WHAT YOU ARE ASKED TO DO: Begin at the line that has "Computed binding stayed", stop after the line that has "## Variant 3: heavy-chain Thr55Ile", and print exactly those lines from the records below, without any pictures.

SOURCE DATA:
++++++
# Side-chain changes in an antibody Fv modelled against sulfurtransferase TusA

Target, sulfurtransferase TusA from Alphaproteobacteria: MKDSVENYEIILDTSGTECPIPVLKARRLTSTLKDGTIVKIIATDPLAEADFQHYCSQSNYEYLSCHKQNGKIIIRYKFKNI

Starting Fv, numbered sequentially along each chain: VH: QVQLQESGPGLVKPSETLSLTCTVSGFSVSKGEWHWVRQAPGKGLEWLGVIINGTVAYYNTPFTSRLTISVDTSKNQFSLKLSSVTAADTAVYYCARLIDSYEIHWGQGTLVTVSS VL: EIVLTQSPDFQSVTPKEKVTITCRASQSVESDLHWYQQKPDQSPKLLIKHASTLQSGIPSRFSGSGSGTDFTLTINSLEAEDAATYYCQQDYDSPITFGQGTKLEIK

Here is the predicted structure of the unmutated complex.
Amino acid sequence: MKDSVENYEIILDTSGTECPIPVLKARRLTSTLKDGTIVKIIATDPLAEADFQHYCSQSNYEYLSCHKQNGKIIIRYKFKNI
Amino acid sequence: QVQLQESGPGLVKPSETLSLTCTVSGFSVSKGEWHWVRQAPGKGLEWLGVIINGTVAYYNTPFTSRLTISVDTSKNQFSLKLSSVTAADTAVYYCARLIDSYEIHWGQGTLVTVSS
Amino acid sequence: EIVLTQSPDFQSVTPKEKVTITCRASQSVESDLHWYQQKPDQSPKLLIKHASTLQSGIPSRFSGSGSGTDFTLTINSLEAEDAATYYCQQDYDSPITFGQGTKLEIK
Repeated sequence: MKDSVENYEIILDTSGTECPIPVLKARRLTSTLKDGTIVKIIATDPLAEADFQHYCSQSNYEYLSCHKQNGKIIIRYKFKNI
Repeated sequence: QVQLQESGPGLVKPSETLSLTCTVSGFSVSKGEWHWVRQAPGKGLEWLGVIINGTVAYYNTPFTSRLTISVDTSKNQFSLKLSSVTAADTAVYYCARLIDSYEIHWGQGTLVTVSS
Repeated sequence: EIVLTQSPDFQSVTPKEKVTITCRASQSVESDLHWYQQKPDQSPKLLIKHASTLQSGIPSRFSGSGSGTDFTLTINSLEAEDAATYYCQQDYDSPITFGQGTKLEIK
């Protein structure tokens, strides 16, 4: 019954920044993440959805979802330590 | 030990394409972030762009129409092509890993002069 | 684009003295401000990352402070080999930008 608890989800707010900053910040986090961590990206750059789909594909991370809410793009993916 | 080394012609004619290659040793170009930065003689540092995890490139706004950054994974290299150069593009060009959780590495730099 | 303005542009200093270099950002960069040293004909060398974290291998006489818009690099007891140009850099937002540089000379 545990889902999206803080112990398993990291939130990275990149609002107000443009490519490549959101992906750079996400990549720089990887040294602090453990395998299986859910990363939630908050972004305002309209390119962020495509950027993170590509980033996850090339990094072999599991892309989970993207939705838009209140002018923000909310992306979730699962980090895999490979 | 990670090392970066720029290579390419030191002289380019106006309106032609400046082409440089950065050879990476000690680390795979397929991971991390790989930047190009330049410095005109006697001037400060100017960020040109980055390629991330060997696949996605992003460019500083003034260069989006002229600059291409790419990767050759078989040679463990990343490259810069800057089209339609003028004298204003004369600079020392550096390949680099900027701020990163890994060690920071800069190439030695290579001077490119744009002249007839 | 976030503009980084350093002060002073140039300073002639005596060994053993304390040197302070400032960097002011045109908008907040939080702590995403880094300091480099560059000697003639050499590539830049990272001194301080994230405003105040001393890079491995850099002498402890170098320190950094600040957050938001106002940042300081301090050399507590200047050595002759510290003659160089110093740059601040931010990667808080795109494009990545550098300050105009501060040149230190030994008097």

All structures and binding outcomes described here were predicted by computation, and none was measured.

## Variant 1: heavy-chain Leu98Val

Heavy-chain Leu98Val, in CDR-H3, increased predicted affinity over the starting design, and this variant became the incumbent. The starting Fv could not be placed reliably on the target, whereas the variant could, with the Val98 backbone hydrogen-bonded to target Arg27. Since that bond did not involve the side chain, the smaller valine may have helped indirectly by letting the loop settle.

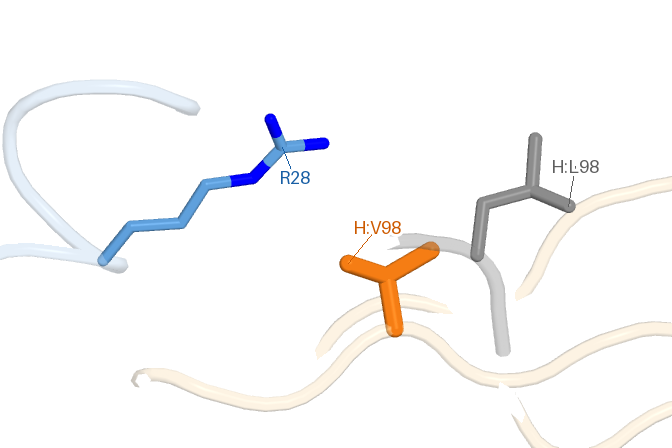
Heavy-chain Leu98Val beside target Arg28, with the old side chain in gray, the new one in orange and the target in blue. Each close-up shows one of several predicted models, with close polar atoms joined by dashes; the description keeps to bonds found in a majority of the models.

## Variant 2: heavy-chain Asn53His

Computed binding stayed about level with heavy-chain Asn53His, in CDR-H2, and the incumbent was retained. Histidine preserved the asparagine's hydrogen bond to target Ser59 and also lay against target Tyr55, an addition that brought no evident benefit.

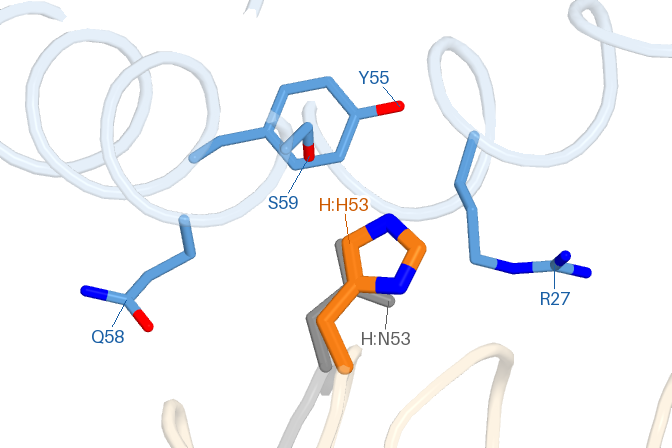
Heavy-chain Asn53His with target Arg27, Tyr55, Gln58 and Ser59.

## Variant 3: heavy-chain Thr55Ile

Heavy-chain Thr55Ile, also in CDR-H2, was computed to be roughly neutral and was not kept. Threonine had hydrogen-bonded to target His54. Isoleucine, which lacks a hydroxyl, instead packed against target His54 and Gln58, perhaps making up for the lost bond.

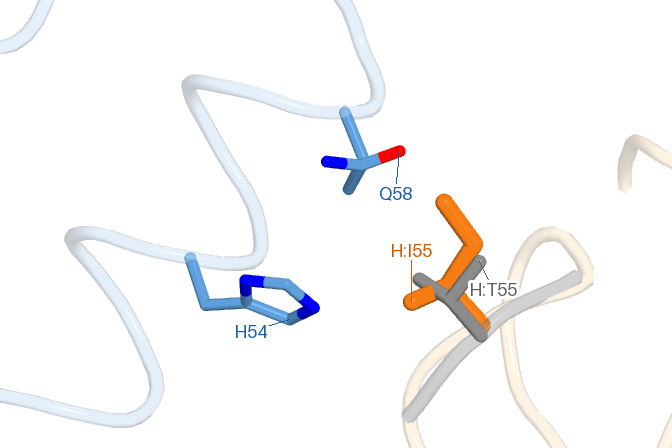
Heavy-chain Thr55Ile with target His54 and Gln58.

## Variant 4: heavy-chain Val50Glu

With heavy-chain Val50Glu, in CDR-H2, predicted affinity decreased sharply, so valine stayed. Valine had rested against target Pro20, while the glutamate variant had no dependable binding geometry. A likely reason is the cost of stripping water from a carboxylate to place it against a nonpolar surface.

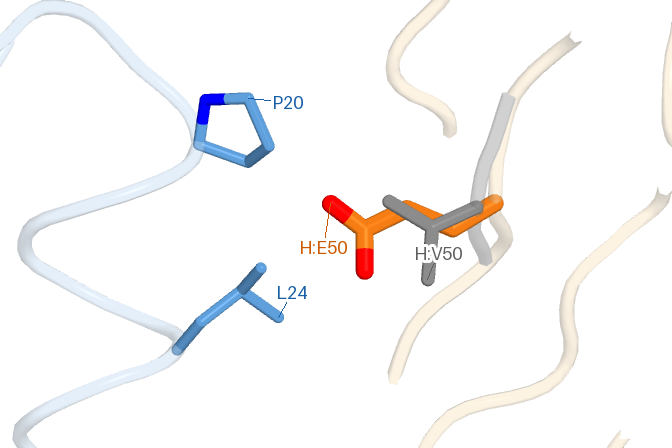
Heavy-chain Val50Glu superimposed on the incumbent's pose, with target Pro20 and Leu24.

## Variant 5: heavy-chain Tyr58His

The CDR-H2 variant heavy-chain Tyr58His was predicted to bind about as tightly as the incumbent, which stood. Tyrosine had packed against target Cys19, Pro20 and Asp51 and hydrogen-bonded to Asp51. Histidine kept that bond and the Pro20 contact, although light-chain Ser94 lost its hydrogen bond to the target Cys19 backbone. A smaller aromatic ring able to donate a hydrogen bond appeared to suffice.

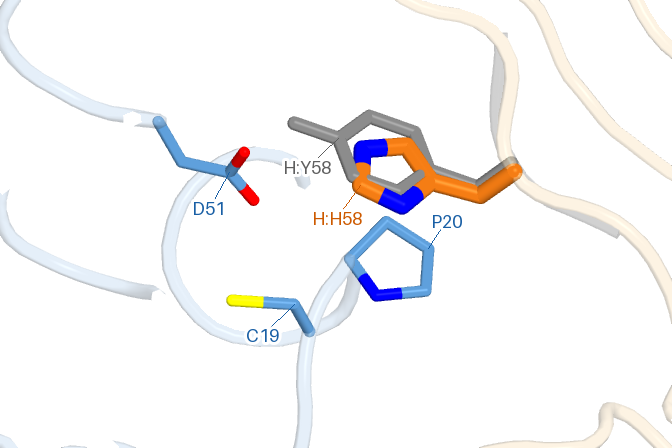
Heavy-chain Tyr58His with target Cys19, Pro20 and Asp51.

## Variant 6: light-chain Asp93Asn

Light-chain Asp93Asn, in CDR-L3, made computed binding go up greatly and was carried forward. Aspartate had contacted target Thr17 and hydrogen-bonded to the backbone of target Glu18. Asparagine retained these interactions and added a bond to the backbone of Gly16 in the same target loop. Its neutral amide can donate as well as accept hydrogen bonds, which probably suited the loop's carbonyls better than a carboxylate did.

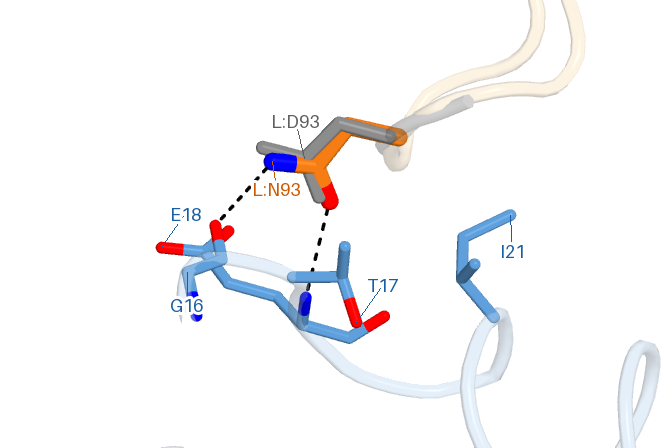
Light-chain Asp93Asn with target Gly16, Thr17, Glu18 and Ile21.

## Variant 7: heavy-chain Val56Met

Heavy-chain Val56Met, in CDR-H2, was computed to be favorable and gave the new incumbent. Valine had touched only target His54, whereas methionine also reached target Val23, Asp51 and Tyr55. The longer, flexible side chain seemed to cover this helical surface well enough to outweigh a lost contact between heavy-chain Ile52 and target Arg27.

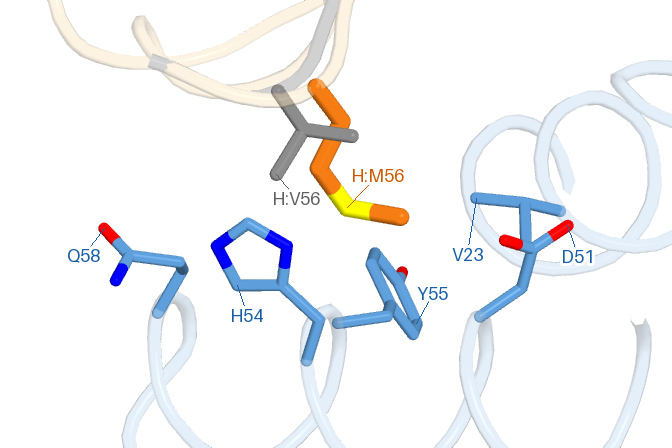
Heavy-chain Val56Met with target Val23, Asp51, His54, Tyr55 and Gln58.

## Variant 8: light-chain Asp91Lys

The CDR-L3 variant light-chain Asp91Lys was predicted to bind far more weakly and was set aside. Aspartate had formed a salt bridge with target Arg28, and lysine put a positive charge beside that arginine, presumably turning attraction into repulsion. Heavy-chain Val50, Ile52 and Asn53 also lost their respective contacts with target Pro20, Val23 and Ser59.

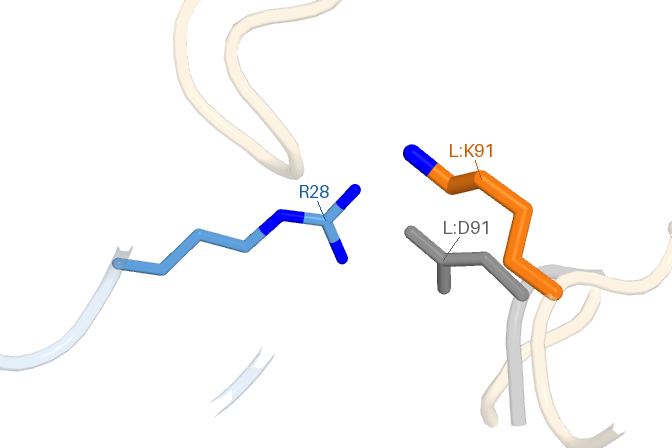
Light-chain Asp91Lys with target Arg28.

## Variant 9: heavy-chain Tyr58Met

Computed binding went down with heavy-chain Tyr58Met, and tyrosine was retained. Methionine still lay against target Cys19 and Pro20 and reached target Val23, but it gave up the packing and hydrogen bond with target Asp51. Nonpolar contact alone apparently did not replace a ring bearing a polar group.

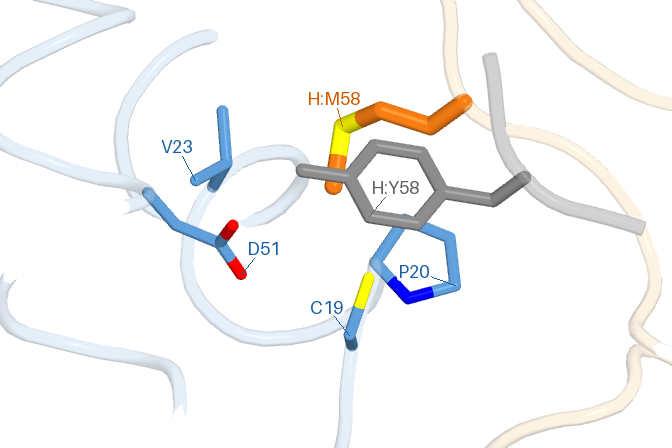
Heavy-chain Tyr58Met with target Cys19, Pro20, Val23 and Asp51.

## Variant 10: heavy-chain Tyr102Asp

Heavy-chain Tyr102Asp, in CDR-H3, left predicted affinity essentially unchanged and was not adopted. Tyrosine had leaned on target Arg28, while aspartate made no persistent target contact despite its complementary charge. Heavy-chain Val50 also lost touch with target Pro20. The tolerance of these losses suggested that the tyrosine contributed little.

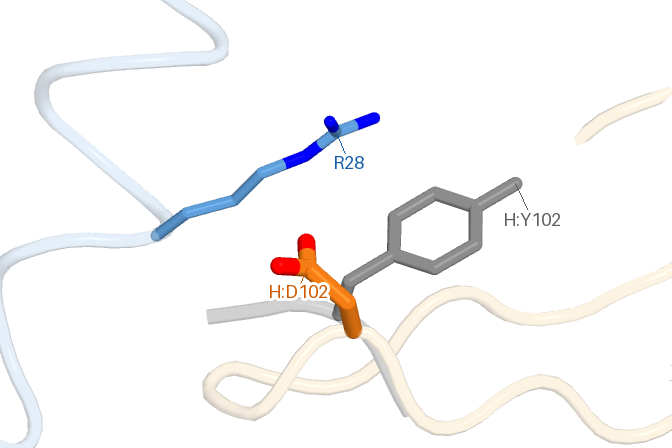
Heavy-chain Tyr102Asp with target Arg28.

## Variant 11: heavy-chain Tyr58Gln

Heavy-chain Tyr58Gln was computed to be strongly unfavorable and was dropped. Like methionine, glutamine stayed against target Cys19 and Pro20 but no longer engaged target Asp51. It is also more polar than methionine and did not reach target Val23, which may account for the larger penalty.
++++++
EXERCISE ANSWER:
Computed binding stayed about level with heavy-chain Asn53His, in CDR-H2, and the incumbent was retained. Histidine preserved the asparagine's hydrogen bond to target Ser59 and also lay against target Tyr55, an addition that brought no evident benefit.

Heavy-chain Asn53His with target Arg27, Tyr55, Gln58 and Ser59.

## Variant 3: heavy-chain Thr55Ile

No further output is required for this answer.